Jessica Korda pulled into a three-way tie for the lead with third-round co-leaders Hsu and Jutanugarn with a birdie at the par-4 sixth while Jutanugarn bogeyed and Hsu made par. Korda went ahead two holes later with a par when her two playing partners bogeyed.

That sequence started a near-constant shifting of the lead, with Jutanugarn and Hsu getting back to a share of the lead after the 10th hole, and Sarah Kemp making it a four-way tie with a birdie on the par-4 12th in the group just ahead of the final threesome.

Hsu regained the top spot at No. 12 with a birdie while Korda fell two back, and then Jutanugarn enjoyed the same two-shot swing with a birdie at the par-3 13th while Hsu two-putted for bogey after missing the green.

Jutanugarn’s lead doubled with her third birdie in four holes on the par-4 14th, setting up the remarkable final lead-swap at 15.

“When I made that eagle putt, I just started shaking my hands, like my heart just pumping so hard, it almost come out," she said.

Jutanugarn did sink a long birdie putt on the par-3 17th, applying some pressure to Hsu, but she rolled in a putt for par, pumping her right fist as it dropped into the cup.
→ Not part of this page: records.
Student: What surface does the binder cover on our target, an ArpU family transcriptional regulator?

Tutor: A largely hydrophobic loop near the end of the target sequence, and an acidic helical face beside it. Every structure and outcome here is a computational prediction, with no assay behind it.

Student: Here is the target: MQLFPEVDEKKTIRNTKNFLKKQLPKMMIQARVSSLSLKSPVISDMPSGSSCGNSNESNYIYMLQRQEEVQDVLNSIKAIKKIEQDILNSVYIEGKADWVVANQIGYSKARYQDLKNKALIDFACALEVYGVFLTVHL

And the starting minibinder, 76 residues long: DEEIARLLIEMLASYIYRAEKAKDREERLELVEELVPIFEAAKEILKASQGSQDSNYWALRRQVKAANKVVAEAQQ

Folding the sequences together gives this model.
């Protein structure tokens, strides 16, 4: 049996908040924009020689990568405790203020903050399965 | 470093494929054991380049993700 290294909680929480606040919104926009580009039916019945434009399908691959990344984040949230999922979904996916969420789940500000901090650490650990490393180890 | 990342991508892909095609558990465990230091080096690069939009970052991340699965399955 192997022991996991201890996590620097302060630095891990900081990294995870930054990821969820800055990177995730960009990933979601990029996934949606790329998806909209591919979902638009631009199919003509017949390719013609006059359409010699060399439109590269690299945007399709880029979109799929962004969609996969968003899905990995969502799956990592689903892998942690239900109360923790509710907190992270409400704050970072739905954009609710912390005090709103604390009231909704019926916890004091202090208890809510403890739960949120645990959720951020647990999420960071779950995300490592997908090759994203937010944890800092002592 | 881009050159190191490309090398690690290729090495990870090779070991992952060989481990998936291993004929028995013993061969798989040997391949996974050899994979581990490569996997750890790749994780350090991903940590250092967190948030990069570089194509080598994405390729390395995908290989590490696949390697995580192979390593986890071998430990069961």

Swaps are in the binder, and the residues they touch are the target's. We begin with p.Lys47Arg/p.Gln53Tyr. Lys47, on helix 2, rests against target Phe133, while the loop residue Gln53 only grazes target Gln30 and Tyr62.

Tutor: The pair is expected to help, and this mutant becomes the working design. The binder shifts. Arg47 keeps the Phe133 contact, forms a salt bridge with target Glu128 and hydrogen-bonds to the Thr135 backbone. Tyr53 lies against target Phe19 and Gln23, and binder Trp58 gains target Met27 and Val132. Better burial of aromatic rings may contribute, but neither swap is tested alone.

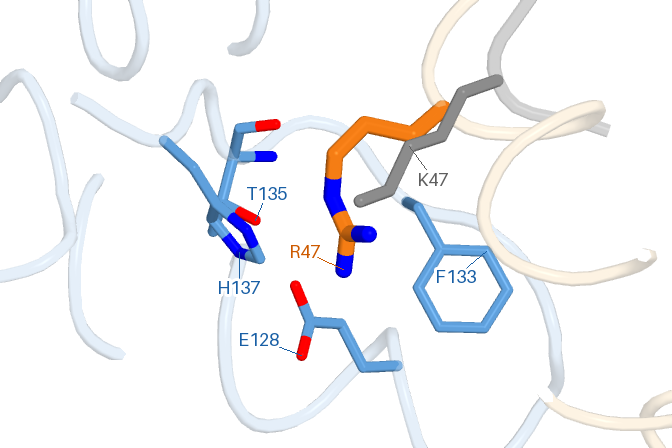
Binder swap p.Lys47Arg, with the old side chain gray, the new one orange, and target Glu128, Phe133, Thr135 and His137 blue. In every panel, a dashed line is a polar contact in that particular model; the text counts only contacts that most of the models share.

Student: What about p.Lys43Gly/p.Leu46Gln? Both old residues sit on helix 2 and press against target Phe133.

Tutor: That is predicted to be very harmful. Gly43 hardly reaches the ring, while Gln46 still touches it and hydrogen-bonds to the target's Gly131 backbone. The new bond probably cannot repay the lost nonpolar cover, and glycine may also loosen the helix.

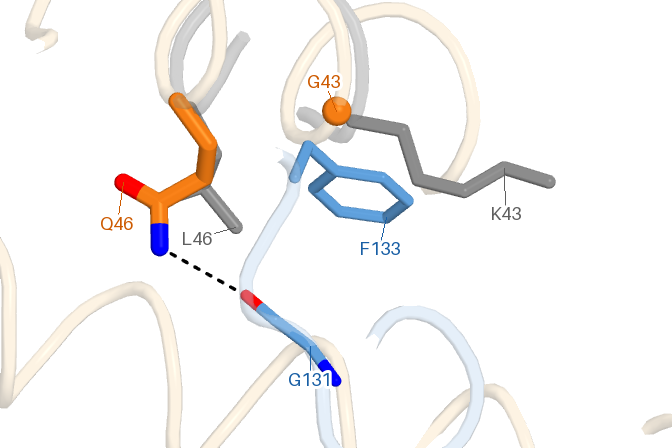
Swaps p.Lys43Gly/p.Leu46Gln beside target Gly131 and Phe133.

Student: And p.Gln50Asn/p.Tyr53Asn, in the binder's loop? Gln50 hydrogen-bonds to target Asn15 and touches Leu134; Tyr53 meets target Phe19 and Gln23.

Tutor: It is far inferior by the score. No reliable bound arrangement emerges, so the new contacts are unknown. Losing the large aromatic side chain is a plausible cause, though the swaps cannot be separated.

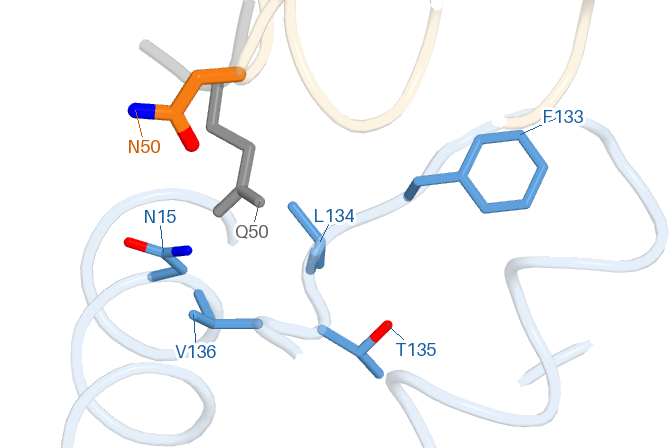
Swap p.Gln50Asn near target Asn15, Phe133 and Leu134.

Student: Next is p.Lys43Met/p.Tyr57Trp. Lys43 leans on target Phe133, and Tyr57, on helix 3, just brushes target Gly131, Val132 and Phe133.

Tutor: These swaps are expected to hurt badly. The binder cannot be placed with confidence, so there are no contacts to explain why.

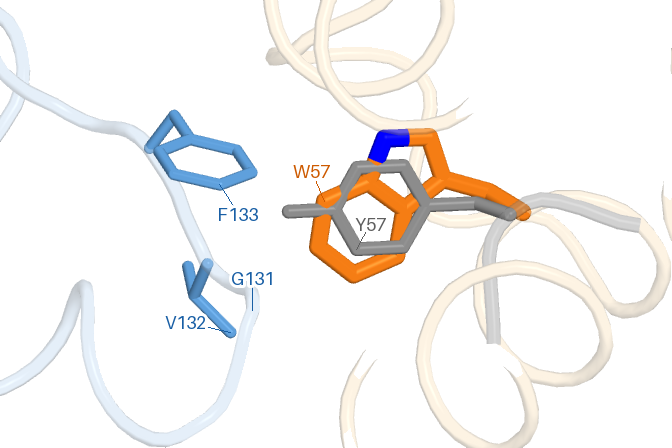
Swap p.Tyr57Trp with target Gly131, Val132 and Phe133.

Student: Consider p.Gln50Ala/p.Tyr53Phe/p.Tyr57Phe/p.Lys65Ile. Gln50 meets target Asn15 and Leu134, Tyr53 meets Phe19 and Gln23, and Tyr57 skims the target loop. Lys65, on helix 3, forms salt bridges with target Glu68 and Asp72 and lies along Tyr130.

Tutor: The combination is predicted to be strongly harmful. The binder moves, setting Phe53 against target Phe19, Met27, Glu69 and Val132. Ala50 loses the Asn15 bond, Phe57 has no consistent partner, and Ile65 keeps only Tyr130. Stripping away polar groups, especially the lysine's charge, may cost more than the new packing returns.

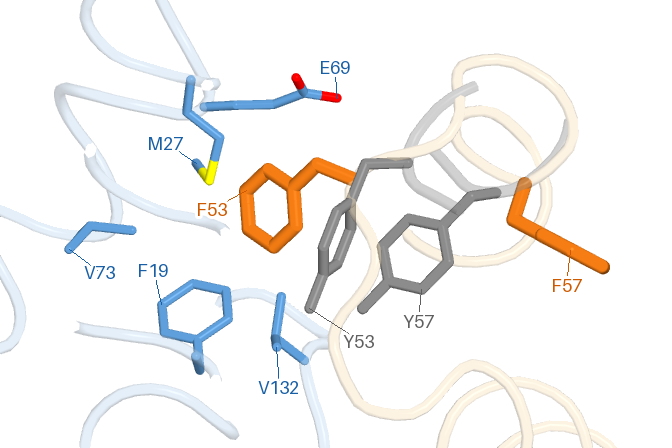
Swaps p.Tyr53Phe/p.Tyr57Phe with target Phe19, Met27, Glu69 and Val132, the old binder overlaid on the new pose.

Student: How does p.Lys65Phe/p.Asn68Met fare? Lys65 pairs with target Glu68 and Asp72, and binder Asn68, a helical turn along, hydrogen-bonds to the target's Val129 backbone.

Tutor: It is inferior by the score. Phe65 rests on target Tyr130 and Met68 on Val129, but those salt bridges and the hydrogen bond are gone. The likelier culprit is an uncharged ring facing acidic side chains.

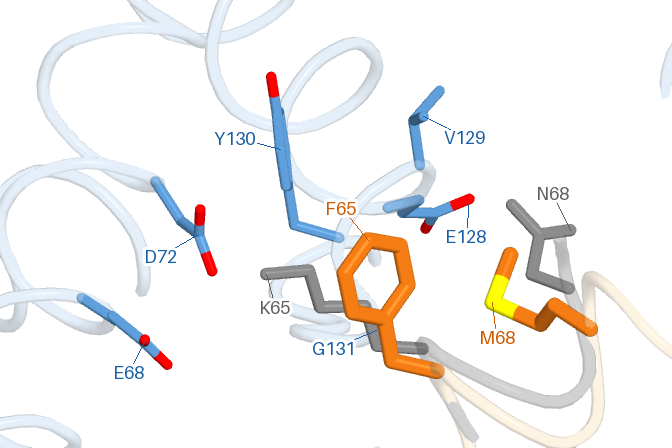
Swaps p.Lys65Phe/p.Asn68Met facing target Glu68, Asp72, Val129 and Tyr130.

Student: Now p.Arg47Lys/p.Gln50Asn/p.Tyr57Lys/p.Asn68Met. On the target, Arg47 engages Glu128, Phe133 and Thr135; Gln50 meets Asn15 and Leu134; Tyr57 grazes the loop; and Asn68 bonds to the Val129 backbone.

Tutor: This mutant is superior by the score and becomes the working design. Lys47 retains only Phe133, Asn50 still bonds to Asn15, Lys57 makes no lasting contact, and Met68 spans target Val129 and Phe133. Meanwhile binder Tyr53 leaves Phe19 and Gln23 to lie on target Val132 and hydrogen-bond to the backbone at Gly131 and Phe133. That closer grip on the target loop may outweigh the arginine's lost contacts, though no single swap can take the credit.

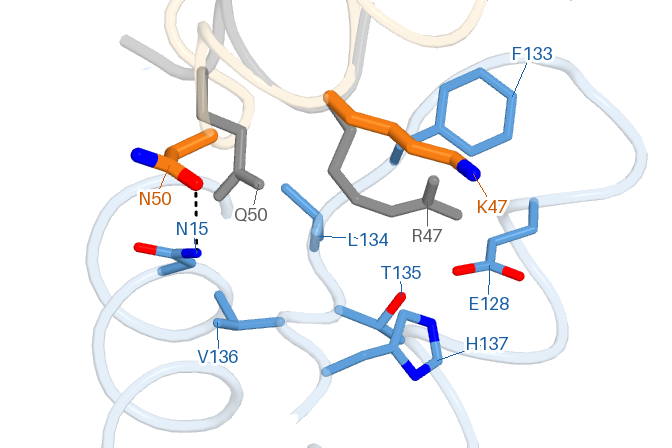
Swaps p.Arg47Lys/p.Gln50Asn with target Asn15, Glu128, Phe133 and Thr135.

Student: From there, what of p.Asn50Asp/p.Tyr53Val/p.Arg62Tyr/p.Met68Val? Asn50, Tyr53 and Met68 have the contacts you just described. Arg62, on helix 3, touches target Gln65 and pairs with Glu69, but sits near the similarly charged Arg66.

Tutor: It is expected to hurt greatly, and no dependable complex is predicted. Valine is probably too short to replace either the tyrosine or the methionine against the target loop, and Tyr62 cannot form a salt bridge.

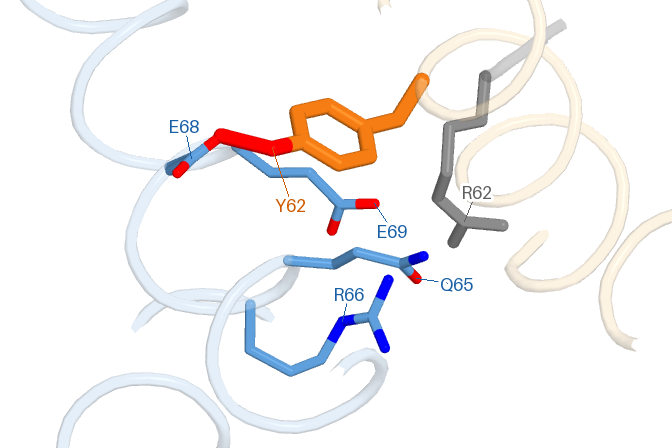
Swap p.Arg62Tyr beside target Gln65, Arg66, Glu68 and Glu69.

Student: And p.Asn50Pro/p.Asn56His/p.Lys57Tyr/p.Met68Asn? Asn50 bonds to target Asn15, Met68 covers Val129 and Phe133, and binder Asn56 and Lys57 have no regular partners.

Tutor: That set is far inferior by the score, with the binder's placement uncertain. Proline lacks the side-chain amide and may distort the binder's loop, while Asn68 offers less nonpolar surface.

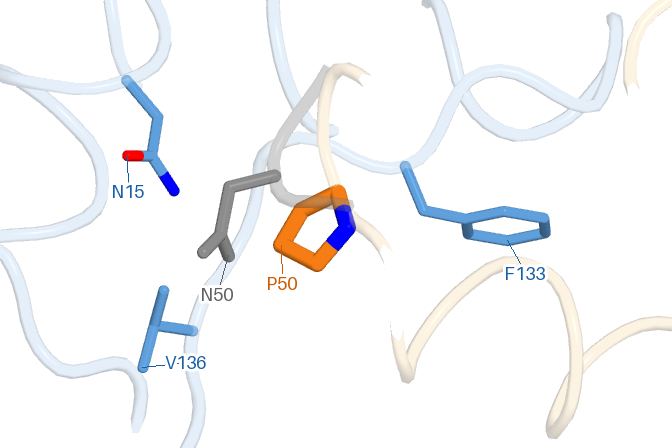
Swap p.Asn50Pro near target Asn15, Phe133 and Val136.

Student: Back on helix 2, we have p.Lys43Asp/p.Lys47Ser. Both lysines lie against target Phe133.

Korda also birdied the 17th, leaving Hsu with a two-shot lead heading the par-4 18th, but Korda bogeyed the 18th, leaving Jutaugarn alone in second and Korda third.

“Of course it’s not finish I wanted to,” Jutanugarn, who was seeking her second career victory said, “but, you know, I still going to take a lot of good things from here.”

Korda struggled throughout, missing several putts she likely expected to make.

“The greens are just baked. The whole place is baked,” she said. “So it was a little tough to be aggressive, especially when you’re chasing and you kind of need to be.”

Kemp, seeking her first victory in her 14th season, was fourth at 9 under after a 70.

“I thought about winning, which I’m okay with. Like I want to get comfortable with that. Sure, I got a little ahead of myself thinking that, but the more I put myself in the situation the better I’m going to be at it,” she said.

The tournament, the penultimate event before the U.S. Women's Open June 3-6 in San Francisco, was once among the most popular, but failed to attract several of the game’s top players, perhaps because its purse of $1.3 million is third-lowest on the tour.